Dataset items
--- START ---

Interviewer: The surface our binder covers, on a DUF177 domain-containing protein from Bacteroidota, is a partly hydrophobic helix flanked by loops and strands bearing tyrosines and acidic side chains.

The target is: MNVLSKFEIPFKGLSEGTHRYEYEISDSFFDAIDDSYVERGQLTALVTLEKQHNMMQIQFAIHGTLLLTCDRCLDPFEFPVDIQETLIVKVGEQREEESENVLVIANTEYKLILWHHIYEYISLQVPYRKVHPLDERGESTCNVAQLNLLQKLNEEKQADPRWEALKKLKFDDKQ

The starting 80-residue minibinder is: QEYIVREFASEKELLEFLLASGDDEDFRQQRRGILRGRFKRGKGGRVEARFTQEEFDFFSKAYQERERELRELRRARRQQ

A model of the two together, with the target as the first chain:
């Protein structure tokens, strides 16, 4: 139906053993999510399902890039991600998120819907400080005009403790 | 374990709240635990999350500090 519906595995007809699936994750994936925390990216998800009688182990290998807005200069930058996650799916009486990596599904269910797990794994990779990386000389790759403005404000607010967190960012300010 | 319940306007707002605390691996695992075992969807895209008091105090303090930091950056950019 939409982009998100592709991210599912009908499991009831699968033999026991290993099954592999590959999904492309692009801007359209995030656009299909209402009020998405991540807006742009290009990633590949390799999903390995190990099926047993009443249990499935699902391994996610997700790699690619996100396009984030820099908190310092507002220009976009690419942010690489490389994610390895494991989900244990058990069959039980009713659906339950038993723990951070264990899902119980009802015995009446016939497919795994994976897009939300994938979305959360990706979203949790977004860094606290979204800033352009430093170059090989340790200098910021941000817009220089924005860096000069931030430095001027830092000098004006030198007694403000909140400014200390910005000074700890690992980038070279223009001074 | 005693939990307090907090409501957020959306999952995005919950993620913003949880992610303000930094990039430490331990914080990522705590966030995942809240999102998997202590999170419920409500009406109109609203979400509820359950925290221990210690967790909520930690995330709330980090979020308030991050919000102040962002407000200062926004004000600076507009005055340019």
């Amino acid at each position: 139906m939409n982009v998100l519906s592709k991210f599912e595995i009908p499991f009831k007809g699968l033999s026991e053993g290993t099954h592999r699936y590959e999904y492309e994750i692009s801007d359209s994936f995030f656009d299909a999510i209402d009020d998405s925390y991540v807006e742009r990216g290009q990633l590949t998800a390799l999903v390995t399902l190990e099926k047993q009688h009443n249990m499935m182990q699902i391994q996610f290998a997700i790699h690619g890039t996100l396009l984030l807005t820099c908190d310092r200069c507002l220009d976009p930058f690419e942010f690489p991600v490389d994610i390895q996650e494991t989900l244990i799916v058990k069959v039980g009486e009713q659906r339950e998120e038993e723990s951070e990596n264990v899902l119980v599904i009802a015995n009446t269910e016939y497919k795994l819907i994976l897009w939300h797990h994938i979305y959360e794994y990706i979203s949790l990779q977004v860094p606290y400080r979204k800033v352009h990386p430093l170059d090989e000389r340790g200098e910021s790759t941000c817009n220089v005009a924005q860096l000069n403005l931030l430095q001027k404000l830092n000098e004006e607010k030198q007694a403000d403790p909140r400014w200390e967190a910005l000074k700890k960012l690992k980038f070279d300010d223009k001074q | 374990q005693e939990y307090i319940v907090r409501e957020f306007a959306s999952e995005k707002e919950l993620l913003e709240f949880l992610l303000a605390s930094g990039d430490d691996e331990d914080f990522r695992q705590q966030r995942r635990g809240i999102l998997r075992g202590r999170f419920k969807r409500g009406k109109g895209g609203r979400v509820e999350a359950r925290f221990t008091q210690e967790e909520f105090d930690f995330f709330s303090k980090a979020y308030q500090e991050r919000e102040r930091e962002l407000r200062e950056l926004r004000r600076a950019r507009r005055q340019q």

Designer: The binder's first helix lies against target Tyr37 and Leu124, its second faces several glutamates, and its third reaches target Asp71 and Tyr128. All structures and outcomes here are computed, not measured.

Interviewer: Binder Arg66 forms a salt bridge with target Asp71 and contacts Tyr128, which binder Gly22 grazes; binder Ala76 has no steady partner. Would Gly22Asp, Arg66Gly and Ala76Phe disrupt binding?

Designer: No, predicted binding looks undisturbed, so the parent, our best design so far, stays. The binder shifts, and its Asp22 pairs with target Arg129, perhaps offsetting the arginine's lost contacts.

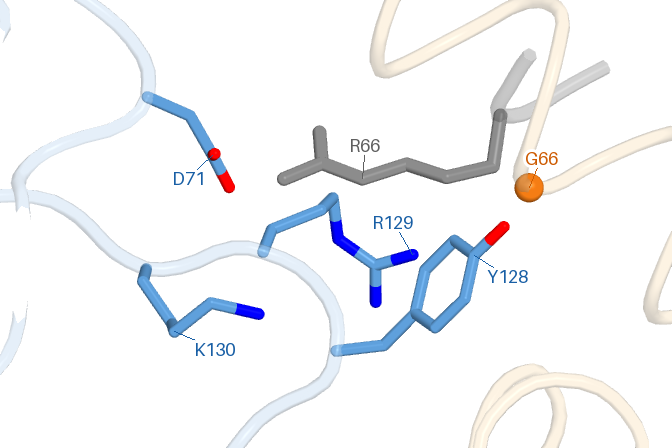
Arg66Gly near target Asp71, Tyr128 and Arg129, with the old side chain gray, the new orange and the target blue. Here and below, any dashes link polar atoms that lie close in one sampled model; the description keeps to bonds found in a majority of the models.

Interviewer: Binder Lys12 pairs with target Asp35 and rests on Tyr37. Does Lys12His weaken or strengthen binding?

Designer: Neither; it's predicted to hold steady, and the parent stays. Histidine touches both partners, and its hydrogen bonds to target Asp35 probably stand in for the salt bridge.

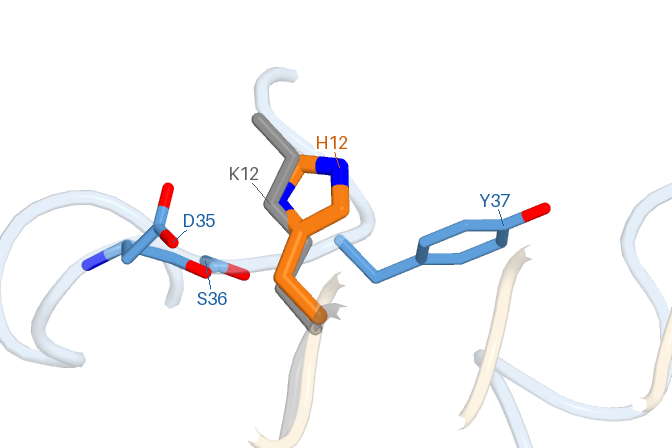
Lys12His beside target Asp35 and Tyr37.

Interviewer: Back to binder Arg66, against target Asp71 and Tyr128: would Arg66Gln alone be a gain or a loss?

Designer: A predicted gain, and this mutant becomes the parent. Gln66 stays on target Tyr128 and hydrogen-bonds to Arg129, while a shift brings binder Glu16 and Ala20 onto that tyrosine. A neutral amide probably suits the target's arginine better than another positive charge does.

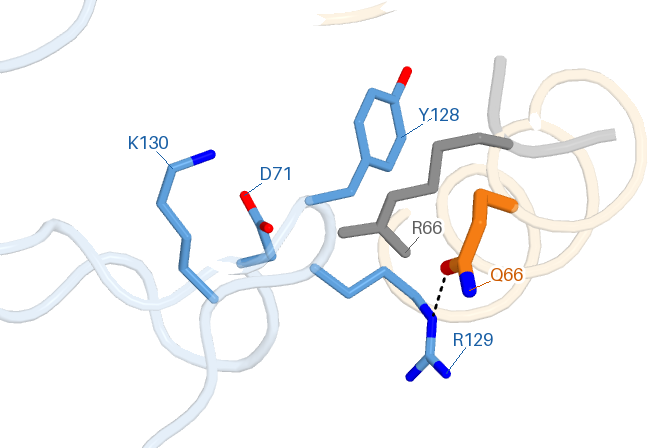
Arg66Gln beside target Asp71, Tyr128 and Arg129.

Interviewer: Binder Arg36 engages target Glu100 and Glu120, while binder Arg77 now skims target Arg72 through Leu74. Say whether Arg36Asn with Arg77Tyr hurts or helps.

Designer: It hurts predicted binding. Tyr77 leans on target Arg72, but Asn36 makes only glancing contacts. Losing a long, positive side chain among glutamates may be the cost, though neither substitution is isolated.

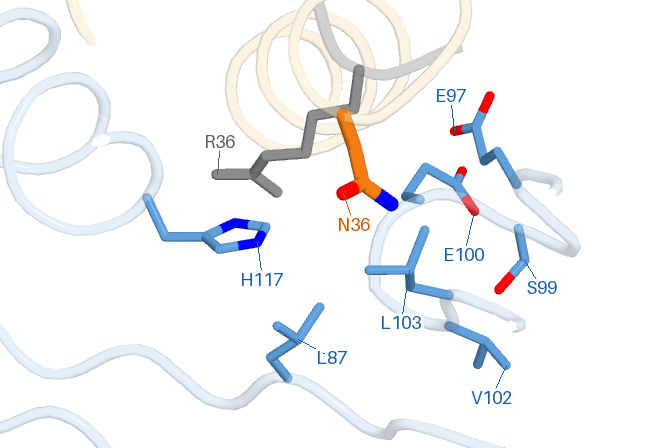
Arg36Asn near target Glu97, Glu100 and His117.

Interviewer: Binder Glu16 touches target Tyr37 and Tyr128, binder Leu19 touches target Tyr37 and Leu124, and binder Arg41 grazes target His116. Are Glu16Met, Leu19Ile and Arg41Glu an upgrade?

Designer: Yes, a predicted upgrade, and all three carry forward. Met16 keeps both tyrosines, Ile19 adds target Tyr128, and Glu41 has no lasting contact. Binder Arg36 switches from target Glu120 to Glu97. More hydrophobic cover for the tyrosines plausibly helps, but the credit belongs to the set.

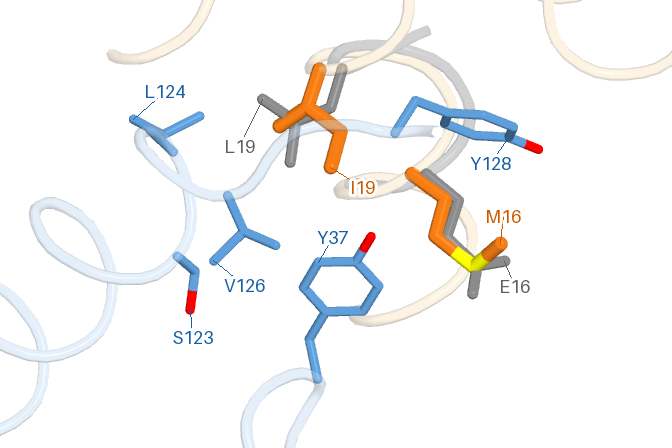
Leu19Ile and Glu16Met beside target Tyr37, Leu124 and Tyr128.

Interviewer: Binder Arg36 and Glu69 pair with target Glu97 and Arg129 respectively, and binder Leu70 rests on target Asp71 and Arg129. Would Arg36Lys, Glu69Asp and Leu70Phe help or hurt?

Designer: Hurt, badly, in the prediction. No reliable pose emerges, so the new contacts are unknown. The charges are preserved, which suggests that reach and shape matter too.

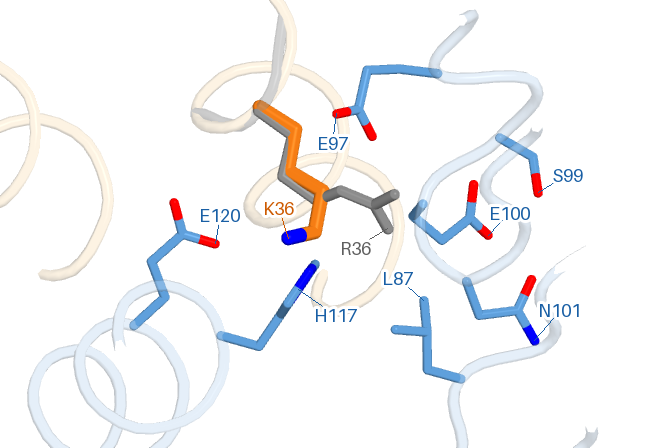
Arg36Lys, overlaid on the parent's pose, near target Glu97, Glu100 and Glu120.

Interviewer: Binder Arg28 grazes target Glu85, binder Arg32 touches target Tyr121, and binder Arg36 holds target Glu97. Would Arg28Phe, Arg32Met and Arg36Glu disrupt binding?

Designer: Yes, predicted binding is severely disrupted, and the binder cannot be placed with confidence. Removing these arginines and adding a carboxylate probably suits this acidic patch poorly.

--- END ---

The answer is each line from the entries above in which the word "bridge" occurs.

== RESULT OF THE TASK ==
Interviewer: Binder Arg66 forms a salt bridge with target Asp71 and contacts Tyr128, which binder Gly22 grazes; binder Ala76 has no steady partner. Would Gly22Asp, Arg66Gly and Ala76Phe disrupt binding?
Designer: Neither; it's predicted to hold steady, and the parent stays. Histidine touches both partners, and its hydrogen bonds to target Asp35 probably stand in for the salt bridge.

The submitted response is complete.